──────── Task inputs
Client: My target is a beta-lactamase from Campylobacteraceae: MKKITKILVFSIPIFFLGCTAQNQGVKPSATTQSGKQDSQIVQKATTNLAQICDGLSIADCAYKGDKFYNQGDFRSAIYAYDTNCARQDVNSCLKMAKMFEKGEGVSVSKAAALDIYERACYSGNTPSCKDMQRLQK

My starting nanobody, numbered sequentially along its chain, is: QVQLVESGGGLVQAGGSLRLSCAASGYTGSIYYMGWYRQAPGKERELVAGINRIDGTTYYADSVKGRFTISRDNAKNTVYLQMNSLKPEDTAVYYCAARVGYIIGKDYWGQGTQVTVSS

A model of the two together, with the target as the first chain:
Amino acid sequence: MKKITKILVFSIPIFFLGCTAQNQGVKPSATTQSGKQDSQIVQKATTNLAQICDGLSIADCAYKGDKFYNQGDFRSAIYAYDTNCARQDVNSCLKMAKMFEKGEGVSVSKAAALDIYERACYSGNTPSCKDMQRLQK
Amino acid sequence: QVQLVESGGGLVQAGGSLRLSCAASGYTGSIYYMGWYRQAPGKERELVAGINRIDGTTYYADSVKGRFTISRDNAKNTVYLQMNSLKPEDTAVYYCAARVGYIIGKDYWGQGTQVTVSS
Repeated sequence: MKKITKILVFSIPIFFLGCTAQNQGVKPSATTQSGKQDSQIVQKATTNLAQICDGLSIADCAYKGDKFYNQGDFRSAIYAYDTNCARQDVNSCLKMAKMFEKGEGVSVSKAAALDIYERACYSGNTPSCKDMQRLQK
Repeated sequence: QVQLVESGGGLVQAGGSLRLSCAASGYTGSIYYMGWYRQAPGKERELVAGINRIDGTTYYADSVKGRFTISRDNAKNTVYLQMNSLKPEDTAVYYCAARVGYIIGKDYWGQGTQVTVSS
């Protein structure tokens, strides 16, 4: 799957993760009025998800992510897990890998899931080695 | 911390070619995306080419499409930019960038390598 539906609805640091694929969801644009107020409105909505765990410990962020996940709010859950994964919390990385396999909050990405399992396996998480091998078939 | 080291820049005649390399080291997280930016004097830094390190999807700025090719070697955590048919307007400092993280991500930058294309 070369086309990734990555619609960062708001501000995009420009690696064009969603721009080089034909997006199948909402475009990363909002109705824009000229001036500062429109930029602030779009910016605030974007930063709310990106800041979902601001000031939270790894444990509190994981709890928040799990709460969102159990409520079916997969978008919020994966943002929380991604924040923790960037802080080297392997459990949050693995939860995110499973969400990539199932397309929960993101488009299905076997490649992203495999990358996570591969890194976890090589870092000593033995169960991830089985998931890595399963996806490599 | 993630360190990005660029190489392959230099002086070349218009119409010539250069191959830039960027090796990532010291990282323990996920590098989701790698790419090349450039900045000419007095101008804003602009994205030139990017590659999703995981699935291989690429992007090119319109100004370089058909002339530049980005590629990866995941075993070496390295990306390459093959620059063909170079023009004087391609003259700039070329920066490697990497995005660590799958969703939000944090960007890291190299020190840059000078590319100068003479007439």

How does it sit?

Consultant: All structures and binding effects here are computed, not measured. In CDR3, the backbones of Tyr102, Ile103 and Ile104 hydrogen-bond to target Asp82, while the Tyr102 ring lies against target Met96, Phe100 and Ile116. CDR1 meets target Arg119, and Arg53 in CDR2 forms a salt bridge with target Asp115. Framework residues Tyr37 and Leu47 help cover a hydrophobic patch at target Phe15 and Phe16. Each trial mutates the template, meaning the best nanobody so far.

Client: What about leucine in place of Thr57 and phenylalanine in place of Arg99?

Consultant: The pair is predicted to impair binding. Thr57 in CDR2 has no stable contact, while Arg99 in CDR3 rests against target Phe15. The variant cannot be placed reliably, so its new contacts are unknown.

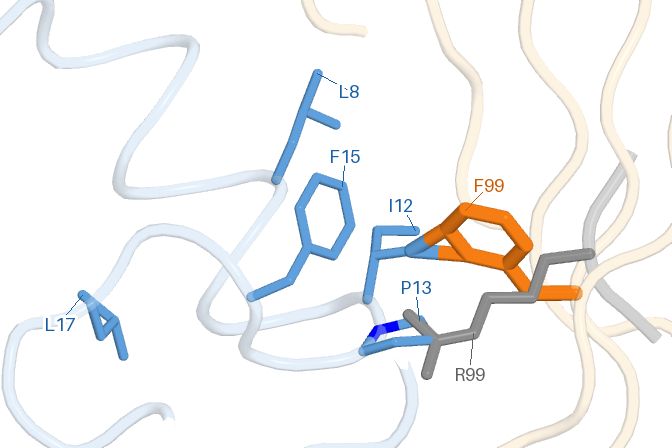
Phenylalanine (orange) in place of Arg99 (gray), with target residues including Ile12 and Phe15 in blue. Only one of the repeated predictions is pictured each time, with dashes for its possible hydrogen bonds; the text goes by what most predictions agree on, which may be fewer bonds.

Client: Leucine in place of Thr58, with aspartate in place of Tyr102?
────────────────
Work required
Go through the listing above and return each line where the word "against" occurs.

Exercise output
Consultant: All structures and binding effects here are computed, not measured. In CDR3, the backbones of Tyr102, Ile103 and Ile104 hydrogen-bond to target Asp82, while the Tyr102 ring lies against target Met96, Phe100 and Ile116. CDR1 meets target Arg119, and Arg53 in CDR2 forms a salt bridge with target Asp115. Framework residues Tyr37 and Leu47 help cover a hydrophobic patch at target Phe15 and Phe16. Each trial mutates the template, meaning the best nanobody so far.
Consultant: The pair is predicted to impair binding. Thr57 in CDR2 has no stable contact, while Arg99 in CDR3 rests against target Phe15. The variant cannot be placed reliably, so its new contacts are unknown.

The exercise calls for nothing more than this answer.